I reminded myself: "love isn't a feeling." Thanks Progo. Love is BEING. emotions are things like fear and anger and mania and all that garbage. Social mode. but my true self is love. remember that. all the other garbage is not.
First Tumblr post i saw this morning was:
"Self pity is ungodly. it is sin, and sin separates you from God."
...i've been feeling too much of that lately, about trauma. "why did this happen to me. why does this KEEP happening to me. why can't i escape from this stupid topic, why does it keep shoving itself back into my life, why did i have to gain weight and get ugly and whorish all over again, why am i back in this hell that i can no longer starve myself out of?" miserable, furious, weeping from rage and fear, but... emotions. self-pity. not the "true" me, and not honoring God either.
need to trust Him even in this. self-pity rumination is indeed separating me from him because then i'm not praying, i'm just hurting. i'm preoccupied with my own suffering to the point where it's blinding me. i'm so upset over the wound that i'm not focusing on healing it, not really, or helping others heal from similar wounds. and i'm not holding on to hope, when i do that. definitely a harsh but much-needed rebuke here.
Youversion Bible reflection for the day said:
If our heart feels messy and broken, psalm 34 says God is near to you.
If our heart is divided, wanting to be close to God yet resisting Him, pray psalm 139. Let God show you "what you're worshiping next to Him." Then pray psalm 86: "unite my heart."

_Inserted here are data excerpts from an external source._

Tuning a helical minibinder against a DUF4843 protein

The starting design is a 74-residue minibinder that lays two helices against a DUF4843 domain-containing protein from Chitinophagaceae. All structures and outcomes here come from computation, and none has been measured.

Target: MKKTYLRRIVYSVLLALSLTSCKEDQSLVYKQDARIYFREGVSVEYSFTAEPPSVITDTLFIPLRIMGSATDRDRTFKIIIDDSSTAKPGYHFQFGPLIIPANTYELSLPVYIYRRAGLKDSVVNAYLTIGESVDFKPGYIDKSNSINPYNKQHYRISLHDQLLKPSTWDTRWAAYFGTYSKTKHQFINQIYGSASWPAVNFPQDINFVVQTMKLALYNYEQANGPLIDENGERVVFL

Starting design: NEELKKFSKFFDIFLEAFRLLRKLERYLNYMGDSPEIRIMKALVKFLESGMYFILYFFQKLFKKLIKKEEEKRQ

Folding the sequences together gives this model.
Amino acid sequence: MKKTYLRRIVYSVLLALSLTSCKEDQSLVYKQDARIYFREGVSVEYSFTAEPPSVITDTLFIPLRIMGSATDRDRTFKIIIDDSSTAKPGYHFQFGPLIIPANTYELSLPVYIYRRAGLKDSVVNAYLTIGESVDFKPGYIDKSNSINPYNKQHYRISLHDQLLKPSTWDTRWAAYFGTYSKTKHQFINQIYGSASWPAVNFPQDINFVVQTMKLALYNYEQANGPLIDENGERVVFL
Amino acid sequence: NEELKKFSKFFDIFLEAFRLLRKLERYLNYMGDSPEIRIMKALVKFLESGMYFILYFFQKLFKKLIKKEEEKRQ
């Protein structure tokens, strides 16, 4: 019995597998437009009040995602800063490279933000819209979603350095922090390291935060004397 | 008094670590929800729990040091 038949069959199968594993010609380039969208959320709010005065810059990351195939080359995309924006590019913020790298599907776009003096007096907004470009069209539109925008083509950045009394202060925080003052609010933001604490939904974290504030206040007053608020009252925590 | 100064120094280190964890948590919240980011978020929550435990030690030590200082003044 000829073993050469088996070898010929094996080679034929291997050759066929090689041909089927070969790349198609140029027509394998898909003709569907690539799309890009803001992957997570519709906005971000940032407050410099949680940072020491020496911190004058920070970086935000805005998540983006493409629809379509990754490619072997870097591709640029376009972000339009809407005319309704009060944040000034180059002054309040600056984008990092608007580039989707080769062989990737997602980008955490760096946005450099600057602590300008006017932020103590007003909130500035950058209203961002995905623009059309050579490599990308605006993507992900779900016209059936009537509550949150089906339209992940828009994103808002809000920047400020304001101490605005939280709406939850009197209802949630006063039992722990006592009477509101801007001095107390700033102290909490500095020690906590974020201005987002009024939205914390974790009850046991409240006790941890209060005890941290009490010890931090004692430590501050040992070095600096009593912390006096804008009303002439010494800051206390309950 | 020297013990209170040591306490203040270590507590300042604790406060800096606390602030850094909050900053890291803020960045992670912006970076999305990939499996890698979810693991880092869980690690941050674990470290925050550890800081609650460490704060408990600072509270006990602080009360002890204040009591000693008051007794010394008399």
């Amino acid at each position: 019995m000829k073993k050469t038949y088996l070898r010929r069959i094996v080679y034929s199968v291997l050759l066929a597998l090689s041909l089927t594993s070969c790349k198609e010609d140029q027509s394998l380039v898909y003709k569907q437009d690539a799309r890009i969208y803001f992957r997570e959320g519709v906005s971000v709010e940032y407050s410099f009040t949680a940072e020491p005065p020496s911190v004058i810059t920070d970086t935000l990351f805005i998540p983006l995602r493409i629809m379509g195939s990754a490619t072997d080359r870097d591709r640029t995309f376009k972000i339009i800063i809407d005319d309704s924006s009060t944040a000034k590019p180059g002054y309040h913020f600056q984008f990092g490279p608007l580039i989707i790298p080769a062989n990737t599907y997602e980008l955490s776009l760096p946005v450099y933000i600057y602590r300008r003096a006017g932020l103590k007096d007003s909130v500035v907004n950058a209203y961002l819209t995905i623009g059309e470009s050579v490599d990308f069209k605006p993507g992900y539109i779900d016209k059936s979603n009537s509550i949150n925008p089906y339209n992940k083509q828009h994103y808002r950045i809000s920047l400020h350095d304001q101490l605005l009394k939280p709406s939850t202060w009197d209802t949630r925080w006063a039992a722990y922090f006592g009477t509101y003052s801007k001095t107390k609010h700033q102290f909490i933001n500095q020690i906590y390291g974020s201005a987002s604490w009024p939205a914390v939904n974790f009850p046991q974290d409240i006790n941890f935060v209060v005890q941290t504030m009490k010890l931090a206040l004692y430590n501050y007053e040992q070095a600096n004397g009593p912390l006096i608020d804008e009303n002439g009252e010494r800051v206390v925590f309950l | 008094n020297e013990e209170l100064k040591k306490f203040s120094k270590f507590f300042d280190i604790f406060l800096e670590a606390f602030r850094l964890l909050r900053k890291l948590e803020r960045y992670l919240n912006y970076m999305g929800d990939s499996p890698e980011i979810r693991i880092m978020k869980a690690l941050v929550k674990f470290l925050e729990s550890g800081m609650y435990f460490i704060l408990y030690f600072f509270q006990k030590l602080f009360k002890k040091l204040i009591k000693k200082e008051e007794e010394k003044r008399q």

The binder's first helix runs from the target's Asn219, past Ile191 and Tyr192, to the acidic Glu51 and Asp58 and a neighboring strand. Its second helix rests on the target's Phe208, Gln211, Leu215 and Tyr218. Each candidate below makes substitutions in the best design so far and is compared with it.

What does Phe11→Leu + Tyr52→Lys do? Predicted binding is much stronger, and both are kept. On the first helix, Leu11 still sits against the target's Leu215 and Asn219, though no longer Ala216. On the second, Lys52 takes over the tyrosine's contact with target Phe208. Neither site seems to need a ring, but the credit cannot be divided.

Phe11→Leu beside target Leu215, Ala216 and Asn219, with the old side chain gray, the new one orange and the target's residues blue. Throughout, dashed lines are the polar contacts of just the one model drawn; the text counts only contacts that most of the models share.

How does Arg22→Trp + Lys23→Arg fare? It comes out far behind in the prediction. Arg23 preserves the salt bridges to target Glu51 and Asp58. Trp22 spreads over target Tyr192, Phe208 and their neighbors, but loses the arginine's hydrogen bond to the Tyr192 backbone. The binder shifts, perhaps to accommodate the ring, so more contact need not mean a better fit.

...gotta reflect on that first one a lot. a clarification because i'm roughly familiar with that biblical phrase: a "broken heart" in scripture means a heart crushed by the hand of God. it means that i am broken with sorrow and contrition, weeping for my sins, and keenly aware of them THROUGH the mess and shattering, which God Himself orchestrated to humble us and bring us to such an awareness. therefore, when we recognize His power in this, and our own weakness, the hope is that we would cry out to Him for help and salvation, and He is near. He is listening and waiting. a note: this only happens BECAUSE our heart is broken. it is possible to suffer and NOT have a broken heart over it! that's obstinacy and pride. but... when we are humbled, and our hearts crumble from the weight of our mistakes, we can't help but weep and look upwards. that's what this verse means.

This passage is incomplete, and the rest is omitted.